Every line from the beginning of the data through the line containing "In silico complex, binder" should be reproduced exactly, and no further lines should be output.

[Dataset records]
· · ·

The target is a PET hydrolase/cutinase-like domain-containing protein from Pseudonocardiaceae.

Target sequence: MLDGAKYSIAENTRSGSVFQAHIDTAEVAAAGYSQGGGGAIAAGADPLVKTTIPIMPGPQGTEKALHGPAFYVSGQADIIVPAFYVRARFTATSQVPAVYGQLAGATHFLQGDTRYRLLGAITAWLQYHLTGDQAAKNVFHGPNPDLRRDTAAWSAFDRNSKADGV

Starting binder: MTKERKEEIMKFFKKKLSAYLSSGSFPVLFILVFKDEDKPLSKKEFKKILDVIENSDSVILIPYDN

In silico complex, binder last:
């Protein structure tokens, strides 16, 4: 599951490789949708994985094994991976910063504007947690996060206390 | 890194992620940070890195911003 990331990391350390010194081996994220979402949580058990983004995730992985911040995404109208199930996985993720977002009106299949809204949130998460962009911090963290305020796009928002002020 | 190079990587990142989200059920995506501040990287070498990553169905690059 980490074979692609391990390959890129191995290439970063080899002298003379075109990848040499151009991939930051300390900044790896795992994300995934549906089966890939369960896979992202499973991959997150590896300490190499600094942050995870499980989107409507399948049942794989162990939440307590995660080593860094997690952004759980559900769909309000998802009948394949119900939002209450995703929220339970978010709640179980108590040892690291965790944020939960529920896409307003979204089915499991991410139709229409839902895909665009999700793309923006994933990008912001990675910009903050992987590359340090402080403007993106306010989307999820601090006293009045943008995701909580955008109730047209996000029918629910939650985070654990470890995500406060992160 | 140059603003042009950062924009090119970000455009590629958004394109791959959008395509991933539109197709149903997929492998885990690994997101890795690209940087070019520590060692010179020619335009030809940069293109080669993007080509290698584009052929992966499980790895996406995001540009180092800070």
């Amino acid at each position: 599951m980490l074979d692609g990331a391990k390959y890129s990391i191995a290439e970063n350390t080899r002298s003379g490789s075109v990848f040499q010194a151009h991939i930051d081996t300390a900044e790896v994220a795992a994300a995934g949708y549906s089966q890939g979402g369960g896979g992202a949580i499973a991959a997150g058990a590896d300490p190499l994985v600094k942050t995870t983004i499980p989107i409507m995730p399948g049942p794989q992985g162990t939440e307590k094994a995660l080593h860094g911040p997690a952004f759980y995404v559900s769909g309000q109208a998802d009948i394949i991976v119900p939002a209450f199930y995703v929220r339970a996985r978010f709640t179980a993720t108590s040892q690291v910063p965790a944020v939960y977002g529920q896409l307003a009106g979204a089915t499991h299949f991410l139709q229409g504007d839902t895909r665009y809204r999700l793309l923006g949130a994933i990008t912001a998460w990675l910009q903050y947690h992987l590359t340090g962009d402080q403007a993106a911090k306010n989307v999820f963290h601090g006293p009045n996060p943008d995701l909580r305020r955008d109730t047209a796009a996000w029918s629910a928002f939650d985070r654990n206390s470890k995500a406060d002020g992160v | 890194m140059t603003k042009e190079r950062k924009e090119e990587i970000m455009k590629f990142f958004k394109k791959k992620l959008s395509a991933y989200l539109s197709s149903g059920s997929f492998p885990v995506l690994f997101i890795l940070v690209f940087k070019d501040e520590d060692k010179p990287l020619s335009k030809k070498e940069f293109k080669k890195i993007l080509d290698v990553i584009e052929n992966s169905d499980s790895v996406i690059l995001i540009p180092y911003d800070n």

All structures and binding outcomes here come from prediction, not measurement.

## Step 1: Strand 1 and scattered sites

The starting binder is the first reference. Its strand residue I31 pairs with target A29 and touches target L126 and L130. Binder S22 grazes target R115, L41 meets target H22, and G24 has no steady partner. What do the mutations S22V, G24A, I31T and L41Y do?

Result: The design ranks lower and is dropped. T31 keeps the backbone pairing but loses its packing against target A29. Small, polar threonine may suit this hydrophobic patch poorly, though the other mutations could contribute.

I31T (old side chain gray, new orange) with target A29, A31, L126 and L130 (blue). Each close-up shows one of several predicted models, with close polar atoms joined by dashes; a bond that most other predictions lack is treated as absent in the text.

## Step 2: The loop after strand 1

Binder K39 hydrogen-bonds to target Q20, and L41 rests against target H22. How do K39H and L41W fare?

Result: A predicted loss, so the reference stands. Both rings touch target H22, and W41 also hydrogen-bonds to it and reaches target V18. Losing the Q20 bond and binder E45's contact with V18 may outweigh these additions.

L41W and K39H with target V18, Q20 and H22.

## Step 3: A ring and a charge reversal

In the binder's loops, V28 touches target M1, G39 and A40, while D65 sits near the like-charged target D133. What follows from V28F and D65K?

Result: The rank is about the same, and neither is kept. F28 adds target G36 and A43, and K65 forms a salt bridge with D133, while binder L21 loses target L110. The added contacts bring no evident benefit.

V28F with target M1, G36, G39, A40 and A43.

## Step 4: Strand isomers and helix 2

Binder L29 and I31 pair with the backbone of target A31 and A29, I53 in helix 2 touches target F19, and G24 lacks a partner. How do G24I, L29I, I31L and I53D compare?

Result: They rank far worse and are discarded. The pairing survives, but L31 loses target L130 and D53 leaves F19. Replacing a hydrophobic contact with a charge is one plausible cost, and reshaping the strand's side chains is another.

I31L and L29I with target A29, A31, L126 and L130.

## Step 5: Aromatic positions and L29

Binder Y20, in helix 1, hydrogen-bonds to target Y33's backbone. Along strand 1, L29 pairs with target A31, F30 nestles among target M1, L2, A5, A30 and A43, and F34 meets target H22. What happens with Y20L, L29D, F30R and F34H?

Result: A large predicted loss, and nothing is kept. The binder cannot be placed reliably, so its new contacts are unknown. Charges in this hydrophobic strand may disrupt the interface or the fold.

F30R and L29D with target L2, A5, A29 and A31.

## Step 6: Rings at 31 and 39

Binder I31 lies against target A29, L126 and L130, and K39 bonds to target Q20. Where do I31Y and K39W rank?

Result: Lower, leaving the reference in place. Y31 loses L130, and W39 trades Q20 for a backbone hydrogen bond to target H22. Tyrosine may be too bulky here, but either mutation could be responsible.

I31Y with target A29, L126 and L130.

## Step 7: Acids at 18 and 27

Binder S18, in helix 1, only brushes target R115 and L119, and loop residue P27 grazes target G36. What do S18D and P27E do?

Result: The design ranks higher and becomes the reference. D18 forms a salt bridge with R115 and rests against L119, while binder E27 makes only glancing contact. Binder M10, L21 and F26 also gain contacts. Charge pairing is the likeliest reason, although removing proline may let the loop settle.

· · ·

> [Task result]:
The target is a PET hydrolase/cutinase-like domain-containing protein from Pseudonocardiaceae.

Target sequence: MLDGAKYSIAENTRSGSVFQAHIDTAEVAAAGYSQGGGGAIAAGADPLVKTTIPIMPGPQGTEKALHGPAFYVSGQADIIVPAFYVRARFTATSQVPAVYGQLAGATHFLQGDTRYRLLGAITAWLQYHLTGDQAAKNVFHGPNPDLRRDTAAWSAFDRNSKADGV

Starting binder: MTKERKEEIMKFFKKKLSAYLSSGSFPVLFILVFKDEDKPLSKKEFKKILDVIENSDSVILIPYDN

In silico complex, binder last:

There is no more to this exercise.